_Task_
Only a number is expected: how many lines in these records mention the word "point"?

** Opening The data block **

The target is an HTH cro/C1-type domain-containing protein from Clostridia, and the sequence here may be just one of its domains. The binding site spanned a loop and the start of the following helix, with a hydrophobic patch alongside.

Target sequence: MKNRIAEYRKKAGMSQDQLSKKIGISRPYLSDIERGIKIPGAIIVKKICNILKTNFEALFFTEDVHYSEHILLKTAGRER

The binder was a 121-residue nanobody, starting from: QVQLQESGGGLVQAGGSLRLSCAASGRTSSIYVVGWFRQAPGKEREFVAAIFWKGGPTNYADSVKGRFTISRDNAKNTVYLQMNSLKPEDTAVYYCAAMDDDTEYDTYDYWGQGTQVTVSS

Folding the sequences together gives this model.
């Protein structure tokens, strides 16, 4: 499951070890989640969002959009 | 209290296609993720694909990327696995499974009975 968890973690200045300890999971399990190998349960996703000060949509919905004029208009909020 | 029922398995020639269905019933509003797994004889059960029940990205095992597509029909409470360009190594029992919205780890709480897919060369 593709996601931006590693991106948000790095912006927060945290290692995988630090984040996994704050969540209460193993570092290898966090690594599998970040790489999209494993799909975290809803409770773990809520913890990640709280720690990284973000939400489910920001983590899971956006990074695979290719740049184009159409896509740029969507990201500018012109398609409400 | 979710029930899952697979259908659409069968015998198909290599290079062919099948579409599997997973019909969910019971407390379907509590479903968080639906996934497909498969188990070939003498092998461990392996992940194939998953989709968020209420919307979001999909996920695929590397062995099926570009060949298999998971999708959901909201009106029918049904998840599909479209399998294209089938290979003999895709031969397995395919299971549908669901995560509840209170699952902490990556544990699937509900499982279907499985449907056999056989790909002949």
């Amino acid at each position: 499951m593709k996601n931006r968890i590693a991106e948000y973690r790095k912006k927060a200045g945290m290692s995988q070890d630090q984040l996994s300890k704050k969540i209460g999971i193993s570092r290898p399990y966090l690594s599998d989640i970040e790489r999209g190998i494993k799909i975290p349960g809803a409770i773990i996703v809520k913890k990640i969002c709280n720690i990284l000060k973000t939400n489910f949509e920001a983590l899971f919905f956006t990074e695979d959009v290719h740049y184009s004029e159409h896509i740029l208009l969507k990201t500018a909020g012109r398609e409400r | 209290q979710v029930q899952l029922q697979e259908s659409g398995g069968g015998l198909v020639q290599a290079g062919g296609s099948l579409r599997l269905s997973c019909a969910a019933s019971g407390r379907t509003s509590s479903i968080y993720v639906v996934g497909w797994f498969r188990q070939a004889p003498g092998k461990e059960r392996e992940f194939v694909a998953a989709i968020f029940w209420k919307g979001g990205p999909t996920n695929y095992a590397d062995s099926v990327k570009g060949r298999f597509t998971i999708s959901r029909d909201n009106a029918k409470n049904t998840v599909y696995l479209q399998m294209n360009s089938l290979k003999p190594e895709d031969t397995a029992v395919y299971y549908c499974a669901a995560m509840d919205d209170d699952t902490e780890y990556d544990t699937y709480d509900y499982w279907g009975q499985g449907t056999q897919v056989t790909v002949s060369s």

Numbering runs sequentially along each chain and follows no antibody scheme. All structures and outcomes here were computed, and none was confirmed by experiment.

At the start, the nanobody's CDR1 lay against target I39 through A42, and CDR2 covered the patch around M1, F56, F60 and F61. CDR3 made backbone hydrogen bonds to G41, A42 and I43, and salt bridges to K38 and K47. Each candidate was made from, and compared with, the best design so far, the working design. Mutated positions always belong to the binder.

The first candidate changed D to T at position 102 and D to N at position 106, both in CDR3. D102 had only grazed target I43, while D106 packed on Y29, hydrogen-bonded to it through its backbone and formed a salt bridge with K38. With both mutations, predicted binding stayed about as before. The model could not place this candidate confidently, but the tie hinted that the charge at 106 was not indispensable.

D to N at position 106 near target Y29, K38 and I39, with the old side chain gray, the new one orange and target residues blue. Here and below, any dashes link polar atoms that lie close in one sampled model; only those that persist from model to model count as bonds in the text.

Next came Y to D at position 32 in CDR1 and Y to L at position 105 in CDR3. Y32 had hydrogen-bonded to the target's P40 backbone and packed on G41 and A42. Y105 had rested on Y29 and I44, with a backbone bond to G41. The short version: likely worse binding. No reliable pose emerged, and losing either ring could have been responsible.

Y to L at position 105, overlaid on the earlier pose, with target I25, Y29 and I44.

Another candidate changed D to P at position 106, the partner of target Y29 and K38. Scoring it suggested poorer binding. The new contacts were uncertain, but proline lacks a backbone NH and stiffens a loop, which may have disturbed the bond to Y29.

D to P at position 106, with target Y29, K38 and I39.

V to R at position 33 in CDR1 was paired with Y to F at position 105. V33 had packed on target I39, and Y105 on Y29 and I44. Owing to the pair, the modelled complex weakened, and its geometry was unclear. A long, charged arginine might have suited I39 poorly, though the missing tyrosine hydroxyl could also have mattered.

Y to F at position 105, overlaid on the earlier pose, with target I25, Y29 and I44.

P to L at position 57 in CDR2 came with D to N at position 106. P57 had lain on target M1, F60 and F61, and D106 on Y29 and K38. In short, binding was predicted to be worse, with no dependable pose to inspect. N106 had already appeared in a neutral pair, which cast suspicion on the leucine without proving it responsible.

** Closing The data block **
** Opening The data block **

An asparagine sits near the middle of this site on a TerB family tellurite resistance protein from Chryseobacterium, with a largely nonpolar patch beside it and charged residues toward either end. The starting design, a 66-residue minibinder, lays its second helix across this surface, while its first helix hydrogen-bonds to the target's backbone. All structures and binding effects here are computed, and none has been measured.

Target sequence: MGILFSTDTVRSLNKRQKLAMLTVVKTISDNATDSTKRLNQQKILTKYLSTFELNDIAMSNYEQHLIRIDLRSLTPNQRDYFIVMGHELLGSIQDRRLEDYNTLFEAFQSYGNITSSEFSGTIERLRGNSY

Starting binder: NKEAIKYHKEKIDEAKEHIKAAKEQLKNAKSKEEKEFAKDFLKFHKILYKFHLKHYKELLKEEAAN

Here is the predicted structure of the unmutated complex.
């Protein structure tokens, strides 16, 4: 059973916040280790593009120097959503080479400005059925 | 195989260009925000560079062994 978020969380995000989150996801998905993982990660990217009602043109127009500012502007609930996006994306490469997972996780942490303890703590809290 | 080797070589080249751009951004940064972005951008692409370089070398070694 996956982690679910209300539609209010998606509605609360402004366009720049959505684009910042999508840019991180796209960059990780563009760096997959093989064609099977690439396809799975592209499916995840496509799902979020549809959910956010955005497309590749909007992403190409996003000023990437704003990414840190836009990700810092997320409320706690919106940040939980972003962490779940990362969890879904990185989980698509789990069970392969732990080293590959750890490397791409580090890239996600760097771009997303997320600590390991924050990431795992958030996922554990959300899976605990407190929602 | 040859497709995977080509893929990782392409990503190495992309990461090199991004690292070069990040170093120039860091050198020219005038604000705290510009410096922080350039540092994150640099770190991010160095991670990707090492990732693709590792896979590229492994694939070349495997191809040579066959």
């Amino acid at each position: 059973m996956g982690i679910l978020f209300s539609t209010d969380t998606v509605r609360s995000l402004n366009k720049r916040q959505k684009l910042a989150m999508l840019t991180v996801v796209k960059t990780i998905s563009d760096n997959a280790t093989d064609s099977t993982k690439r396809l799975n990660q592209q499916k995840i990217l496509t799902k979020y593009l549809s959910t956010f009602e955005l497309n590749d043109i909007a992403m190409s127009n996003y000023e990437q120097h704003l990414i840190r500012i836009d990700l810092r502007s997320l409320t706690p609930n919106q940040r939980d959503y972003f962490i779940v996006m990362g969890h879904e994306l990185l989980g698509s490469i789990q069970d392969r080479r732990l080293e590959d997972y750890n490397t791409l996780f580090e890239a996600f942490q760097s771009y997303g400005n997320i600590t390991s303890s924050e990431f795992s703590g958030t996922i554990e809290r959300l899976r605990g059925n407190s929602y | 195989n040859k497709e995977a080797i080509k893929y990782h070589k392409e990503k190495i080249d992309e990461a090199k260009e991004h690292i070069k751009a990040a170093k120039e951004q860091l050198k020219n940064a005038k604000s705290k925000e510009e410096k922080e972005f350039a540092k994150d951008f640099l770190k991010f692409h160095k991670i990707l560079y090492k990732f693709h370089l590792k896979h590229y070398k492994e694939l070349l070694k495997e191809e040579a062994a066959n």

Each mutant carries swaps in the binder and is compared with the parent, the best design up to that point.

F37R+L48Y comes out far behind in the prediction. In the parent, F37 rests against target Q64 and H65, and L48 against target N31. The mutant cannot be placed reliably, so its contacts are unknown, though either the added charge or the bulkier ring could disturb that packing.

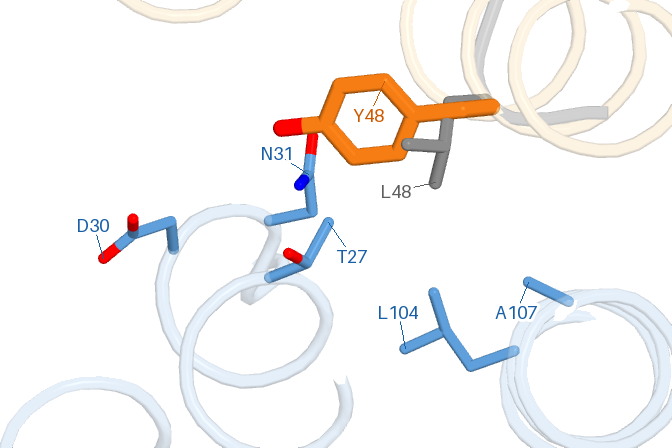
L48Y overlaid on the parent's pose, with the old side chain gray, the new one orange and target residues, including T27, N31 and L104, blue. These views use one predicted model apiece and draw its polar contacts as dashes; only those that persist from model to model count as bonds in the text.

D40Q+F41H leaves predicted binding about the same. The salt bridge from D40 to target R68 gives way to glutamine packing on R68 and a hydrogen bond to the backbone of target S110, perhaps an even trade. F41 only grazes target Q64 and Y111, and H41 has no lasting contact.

** Closing The data block **
** Opening The data block **

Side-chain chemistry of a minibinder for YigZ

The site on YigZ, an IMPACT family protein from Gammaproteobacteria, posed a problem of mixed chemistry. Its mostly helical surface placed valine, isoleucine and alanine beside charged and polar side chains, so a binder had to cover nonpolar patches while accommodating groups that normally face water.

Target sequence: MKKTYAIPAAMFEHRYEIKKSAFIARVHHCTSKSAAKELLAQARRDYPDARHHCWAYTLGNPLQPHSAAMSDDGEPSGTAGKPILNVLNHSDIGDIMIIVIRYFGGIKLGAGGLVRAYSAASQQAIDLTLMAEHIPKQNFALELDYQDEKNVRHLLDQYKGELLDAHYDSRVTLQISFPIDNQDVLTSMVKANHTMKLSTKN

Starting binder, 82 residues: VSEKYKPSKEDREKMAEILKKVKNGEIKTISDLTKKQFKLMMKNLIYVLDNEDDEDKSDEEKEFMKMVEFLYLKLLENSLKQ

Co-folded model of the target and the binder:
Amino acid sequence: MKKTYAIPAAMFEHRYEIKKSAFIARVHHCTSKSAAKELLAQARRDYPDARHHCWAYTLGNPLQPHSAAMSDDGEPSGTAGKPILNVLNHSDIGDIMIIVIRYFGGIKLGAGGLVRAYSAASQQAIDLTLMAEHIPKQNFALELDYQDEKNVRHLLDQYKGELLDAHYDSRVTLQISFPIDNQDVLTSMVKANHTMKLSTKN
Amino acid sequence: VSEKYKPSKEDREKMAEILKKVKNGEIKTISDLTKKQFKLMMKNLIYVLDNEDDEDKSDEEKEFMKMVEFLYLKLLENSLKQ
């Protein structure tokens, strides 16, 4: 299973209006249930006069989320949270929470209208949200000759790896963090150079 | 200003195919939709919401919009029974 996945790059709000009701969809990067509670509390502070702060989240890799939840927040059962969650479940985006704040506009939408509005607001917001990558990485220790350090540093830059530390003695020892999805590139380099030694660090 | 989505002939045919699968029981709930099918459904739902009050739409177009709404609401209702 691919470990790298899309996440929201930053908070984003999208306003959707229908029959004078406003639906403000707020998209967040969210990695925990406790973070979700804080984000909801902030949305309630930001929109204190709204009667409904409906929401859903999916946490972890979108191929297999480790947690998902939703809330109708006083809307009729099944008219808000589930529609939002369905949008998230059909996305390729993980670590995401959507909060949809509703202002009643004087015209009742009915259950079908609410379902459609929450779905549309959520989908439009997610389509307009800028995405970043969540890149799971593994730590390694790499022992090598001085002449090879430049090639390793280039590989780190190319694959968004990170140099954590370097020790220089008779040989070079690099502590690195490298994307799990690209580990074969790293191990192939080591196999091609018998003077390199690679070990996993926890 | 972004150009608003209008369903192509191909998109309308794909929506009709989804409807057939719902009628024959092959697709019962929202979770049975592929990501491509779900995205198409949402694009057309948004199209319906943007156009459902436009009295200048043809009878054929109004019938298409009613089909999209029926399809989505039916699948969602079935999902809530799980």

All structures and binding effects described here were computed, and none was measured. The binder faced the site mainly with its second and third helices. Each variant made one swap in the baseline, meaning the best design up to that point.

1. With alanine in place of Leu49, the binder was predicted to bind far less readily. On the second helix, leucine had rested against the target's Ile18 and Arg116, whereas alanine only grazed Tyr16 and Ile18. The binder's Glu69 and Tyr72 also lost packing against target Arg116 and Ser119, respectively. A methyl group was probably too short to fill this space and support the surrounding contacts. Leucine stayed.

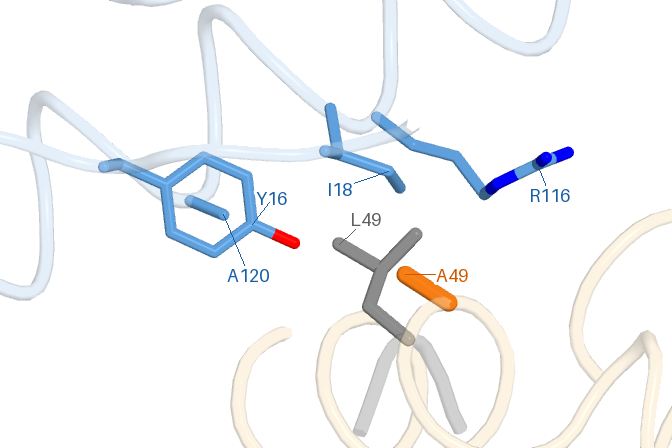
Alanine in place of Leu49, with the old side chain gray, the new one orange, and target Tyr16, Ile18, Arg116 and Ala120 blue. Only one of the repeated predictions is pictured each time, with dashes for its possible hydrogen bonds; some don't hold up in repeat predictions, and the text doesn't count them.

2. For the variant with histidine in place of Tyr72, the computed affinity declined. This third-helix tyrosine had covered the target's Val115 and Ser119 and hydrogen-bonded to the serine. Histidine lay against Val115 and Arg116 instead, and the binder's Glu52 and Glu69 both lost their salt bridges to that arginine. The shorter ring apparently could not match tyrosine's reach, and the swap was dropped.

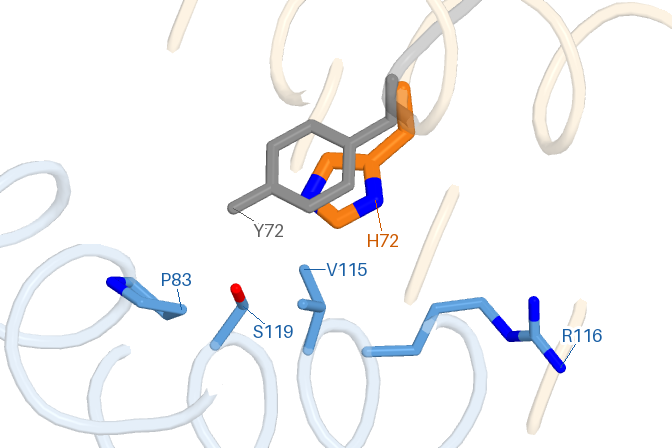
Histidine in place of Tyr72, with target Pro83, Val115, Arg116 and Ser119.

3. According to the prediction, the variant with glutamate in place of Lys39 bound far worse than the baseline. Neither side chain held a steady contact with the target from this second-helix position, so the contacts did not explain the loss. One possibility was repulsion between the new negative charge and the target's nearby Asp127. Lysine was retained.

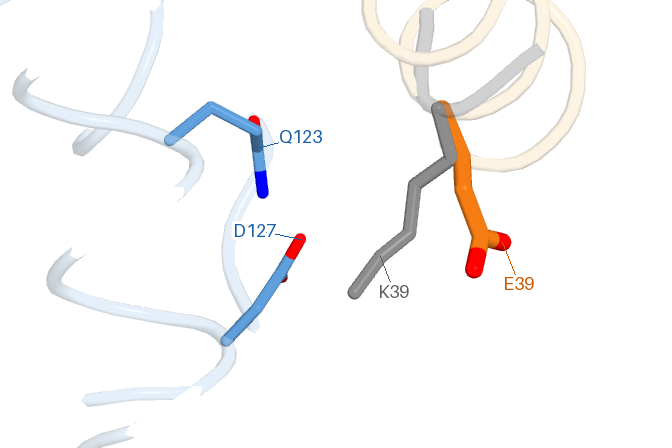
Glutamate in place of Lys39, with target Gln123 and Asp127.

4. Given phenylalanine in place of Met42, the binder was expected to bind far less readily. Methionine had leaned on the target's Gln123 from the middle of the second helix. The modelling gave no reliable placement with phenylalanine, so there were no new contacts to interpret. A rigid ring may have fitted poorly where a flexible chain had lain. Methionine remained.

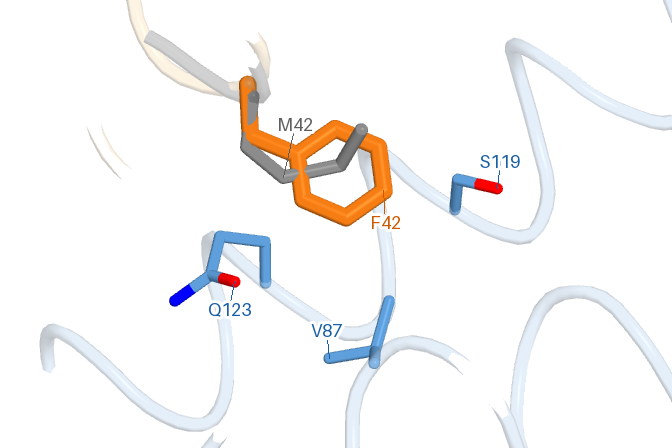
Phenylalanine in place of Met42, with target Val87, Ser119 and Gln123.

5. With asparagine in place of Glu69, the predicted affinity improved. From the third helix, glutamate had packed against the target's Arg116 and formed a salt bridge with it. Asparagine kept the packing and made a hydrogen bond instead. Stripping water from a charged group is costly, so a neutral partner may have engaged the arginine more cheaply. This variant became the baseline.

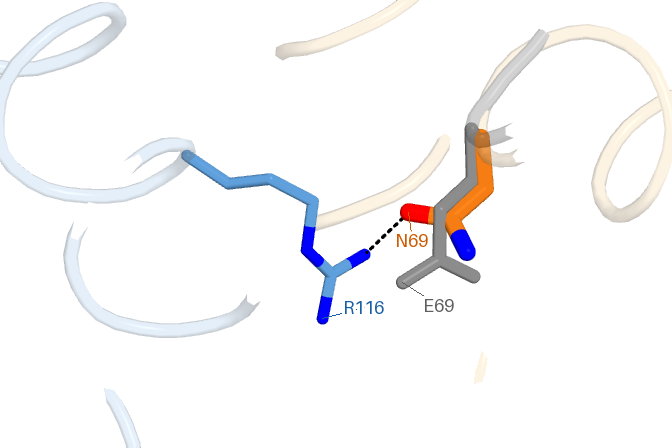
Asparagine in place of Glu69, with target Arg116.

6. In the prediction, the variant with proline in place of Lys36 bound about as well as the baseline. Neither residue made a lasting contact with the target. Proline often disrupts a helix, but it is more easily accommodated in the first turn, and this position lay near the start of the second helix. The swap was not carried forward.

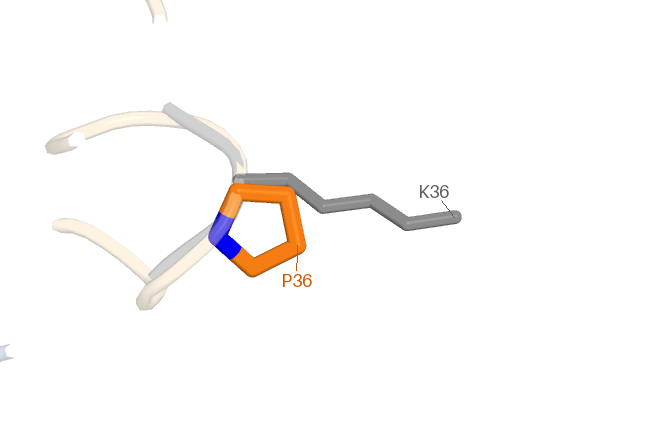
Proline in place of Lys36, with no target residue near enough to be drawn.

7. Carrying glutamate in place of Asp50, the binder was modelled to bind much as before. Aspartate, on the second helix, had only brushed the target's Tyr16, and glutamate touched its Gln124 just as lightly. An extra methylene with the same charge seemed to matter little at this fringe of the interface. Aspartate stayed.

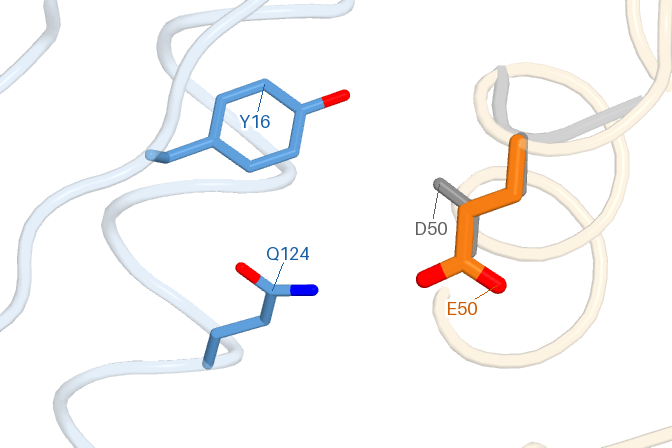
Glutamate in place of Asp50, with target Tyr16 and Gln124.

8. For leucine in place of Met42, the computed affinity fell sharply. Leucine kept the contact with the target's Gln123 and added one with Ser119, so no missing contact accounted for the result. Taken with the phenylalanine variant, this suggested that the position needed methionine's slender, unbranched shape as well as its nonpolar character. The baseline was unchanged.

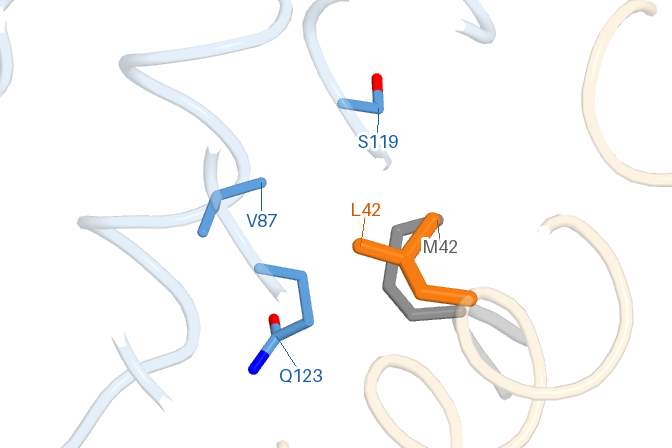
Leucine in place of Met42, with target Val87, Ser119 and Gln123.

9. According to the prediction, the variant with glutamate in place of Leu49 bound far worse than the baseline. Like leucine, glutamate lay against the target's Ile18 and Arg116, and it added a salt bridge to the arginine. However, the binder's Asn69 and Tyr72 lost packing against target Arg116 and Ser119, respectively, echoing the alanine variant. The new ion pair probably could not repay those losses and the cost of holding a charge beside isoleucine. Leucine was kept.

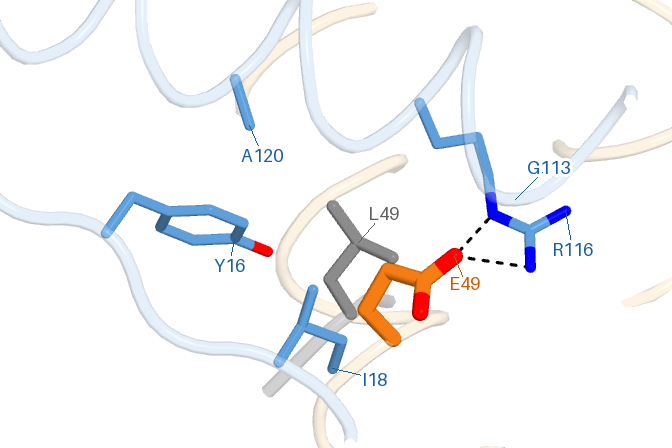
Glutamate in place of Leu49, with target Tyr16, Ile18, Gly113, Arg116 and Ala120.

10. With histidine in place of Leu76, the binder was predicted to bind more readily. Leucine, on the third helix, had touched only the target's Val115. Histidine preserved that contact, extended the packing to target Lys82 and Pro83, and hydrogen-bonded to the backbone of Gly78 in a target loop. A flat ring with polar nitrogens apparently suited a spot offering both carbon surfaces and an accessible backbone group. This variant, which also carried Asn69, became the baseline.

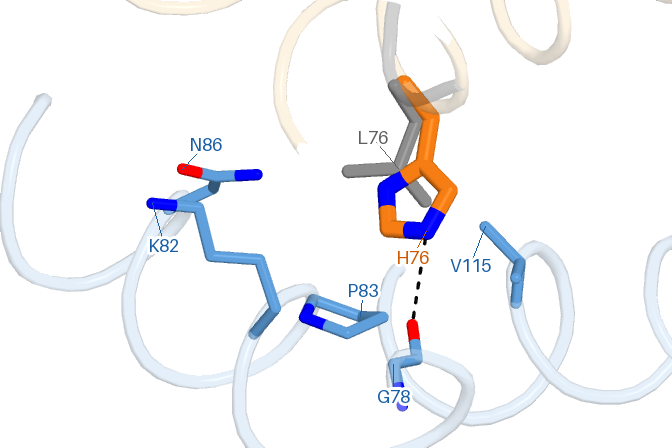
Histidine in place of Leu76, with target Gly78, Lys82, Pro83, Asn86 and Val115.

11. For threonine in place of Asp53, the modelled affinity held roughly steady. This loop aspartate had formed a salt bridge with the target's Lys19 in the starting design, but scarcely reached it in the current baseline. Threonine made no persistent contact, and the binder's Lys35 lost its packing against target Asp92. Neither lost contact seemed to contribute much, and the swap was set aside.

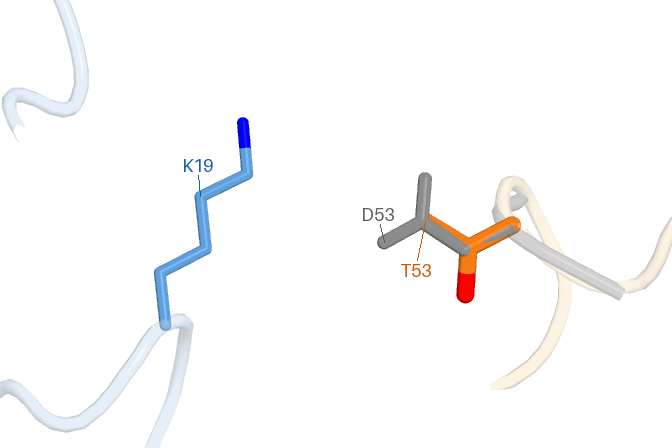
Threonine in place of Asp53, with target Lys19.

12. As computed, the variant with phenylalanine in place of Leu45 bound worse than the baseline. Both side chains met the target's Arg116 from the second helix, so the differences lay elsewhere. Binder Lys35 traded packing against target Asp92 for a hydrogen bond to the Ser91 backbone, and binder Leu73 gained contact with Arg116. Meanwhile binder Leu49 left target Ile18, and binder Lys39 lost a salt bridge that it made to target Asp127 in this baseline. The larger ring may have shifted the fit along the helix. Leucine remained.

** Closing The data block **

_The answer_
2